(INFORMATION SUPPLIED Opens)

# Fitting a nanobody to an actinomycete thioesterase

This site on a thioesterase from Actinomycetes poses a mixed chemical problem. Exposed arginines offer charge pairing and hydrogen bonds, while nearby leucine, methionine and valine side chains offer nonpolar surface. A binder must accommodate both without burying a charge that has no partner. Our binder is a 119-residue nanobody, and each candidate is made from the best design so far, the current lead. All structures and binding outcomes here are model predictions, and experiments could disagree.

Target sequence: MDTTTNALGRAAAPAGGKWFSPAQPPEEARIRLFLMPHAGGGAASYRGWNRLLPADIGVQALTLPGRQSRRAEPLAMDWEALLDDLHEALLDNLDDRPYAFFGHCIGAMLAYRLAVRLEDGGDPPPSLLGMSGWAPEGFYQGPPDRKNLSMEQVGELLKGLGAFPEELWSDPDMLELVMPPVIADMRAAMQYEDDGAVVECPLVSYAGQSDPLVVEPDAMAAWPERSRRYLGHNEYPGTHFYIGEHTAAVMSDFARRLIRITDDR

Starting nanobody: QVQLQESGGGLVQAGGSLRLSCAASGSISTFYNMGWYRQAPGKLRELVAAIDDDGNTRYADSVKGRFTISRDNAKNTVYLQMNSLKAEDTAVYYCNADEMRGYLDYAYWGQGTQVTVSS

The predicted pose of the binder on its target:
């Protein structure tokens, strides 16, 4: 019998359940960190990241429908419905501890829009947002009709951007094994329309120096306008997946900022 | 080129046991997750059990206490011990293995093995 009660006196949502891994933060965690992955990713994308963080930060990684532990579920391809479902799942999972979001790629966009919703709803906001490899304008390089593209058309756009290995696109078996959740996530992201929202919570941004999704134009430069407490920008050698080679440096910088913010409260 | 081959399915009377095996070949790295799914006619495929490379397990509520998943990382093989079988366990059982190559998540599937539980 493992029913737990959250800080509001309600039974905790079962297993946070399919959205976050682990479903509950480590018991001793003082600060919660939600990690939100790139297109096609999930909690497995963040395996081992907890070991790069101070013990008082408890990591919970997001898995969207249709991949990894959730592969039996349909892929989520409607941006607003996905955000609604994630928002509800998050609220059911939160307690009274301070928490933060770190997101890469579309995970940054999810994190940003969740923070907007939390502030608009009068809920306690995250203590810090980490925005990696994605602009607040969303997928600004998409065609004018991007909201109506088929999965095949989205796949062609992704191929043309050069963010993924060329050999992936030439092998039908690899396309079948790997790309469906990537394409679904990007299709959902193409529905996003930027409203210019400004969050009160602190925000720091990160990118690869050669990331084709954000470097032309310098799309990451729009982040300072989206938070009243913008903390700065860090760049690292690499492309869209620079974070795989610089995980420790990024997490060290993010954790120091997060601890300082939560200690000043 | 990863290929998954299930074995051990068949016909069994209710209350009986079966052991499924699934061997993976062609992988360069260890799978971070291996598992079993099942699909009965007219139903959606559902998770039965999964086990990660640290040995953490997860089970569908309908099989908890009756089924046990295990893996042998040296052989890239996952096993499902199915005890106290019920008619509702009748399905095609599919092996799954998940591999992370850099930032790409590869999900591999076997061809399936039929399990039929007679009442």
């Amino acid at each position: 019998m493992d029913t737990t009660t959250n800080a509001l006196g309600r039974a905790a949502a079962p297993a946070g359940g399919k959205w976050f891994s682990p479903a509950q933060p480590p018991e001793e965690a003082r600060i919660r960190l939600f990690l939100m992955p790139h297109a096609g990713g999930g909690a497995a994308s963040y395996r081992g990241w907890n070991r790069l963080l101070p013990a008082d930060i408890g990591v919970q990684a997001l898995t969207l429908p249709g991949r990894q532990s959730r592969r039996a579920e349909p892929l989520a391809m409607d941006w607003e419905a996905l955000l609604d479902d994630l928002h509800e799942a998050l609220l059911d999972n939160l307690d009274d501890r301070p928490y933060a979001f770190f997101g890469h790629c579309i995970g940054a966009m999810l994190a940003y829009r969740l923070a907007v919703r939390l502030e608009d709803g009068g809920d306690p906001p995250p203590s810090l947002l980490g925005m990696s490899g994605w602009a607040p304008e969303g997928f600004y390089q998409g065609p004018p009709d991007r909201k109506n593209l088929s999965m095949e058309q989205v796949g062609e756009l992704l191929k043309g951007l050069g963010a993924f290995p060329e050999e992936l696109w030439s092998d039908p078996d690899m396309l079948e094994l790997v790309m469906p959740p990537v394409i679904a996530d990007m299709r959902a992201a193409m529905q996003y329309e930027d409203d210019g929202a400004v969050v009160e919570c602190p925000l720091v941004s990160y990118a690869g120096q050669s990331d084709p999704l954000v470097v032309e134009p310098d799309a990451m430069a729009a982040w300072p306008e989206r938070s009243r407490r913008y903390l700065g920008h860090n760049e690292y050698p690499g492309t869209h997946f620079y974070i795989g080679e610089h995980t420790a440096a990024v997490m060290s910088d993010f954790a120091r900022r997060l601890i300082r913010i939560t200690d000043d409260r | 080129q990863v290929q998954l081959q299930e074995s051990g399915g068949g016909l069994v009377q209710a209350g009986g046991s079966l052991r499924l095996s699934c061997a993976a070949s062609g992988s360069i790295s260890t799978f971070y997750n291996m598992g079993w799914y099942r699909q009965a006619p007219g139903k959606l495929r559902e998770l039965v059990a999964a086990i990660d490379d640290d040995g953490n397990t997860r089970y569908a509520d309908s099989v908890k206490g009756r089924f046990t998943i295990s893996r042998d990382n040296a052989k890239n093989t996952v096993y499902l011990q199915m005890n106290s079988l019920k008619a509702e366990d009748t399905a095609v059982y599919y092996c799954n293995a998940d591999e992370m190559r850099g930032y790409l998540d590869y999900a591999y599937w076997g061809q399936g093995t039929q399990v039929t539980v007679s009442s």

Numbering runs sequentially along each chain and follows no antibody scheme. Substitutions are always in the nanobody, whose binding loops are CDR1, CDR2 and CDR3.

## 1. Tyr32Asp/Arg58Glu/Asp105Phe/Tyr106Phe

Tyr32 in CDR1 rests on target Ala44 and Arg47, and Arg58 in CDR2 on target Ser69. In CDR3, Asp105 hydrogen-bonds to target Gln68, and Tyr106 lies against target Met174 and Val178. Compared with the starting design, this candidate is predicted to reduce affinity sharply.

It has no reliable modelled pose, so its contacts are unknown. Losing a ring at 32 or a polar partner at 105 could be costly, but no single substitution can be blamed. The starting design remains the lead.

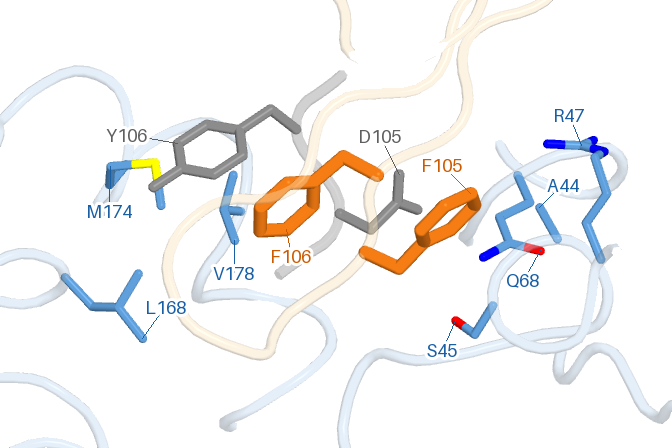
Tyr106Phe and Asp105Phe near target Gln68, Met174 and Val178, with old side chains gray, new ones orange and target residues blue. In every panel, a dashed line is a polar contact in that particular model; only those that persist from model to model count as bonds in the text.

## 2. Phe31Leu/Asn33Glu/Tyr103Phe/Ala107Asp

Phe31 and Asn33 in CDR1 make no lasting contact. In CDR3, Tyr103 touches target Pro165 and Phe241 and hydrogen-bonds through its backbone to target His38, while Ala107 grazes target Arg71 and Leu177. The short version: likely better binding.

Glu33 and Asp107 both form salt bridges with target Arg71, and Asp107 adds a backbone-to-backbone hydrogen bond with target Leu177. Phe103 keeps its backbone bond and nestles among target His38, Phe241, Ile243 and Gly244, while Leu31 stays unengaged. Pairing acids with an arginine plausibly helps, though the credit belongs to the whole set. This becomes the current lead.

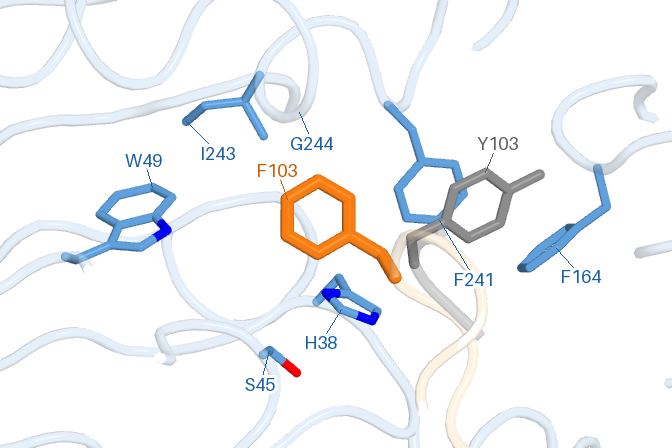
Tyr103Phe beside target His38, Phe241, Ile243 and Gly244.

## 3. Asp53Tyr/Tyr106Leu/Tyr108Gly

(INFORMATION SUPPLIED Closes)

WORK TASK
The range to copy runs from the line with "Phe31 and Asn33" to the last line of the entries, both included; copy it exactly and leave out the pictures.

SOLUTION
Phe31 and Asn33 in CDR1 make no lasting contact. In CDR3, Tyr103 touches target Pro165 and Phe241 and hydrogen-bonds through its backbone to target His38, while Ala107 grazes target Arg71 and Leu177. The short version: likely better binding.

Glu33 and Asp107 both form salt bridges with target Arg71, and Asp107 adds a backbone-to-backbone hydrogen bond with target Leu177. Phe103 keeps its backbone bond and nestles among target His38, Phe241, Ile243 and Gly244, while Leu31 stays unengaged. Pairing acids with an arginine plausibly helps, though the credit belongs to the whole set. This becomes the current lead.

Tyr103Phe beside target His38, Phe241, Ile243 and Gly244.

## 3. Asp53Tyr/Tyr106Leu/Tyr108Gly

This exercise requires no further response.